以下に、本例のスライドドア2のスピーカー配設構造1につき、図1〜図6を参照して詳説する。
図6に示すごとく、本例の自動車のスライドドア2は、後部座席への乗降を行うためのドアであり、開くときには、後方室外側W2に向けて斜めに振り出した後、後方側Rrにスライドするよう構成されている。スピーカー4は、スライドドア2の車両前方側端部の付近であって、スライドドア2のウィンドウガラス21に対する前方下方位置に配設してある。

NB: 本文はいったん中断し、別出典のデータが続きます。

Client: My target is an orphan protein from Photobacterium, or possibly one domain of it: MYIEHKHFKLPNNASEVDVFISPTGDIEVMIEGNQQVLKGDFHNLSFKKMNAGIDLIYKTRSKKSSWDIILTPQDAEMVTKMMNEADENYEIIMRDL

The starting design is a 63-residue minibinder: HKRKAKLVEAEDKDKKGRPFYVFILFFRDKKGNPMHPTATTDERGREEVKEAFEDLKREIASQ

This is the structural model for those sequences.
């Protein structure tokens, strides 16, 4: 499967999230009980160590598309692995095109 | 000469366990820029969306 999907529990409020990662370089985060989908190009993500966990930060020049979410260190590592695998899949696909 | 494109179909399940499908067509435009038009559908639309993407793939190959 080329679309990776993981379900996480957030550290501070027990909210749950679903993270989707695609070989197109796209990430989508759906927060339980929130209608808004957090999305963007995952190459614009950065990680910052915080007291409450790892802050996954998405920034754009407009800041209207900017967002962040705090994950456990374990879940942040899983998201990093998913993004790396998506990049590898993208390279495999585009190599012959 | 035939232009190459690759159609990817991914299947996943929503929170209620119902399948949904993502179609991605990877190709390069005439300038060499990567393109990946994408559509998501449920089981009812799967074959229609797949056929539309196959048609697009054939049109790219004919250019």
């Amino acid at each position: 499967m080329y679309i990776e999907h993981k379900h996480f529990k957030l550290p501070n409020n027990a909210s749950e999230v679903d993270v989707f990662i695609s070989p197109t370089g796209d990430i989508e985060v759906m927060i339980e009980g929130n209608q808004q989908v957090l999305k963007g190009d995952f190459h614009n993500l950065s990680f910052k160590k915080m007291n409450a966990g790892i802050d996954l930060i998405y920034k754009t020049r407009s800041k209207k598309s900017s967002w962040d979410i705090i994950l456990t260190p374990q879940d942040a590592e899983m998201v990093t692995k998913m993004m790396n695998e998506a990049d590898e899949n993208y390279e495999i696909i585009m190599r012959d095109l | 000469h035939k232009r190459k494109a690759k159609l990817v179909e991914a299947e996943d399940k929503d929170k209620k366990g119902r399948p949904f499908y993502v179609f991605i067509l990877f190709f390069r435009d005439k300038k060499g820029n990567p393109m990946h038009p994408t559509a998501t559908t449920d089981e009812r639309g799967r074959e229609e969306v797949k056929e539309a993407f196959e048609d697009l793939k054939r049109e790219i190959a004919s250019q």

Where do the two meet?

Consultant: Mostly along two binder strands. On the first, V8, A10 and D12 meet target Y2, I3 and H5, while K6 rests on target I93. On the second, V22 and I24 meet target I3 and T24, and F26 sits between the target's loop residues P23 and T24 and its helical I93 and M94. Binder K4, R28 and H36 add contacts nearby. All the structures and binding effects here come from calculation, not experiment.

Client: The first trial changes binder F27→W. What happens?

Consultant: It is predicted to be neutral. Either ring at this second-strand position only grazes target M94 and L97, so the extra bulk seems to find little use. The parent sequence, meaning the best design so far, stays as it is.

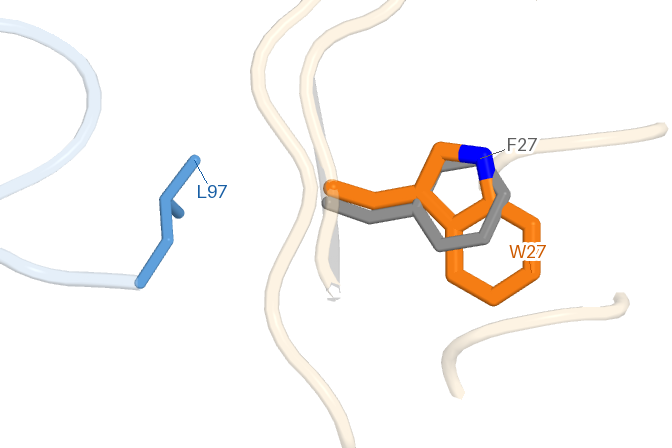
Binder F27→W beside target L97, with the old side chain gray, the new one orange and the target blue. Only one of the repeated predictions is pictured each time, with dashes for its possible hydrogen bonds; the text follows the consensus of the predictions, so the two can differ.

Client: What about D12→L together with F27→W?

図1に示すごとく、スライドドアガーニッシュ3の裏面側(室外側W2)においては、スピーカー4のベースブラケット42の配設位置に対応して、ガーニッシュブラケット30が固定してある。ガーニッシュブラケット30は、複数の取付穴301内にスライドドアガーニッシュ3に形成したボス部を熱かしめして、スライドドアガーニッシュ3に固定することができる。また、スライドドアガーニッシュ3において、スピーカー4の配設位置に対する室内側W1には、網目状のスピーカーグリル35が配設してある(図2、図3参照)。
図4に示すごとく、前方側Frの弾性変形係止爪31Aは、ガーニッシュブラケット30の室外側W2に立設する立設部311と、立設部311の先端の後方側Rrにおいて後方側Rrへ突出する係止突起312とを有している。立設部311は、補強リブを設けていない板形状に形成してあり、自動車の前後方向Fに弾性変形し易い(たわみ易い)よう板形状の厚み方向を前後方向Fに向けて形成してある。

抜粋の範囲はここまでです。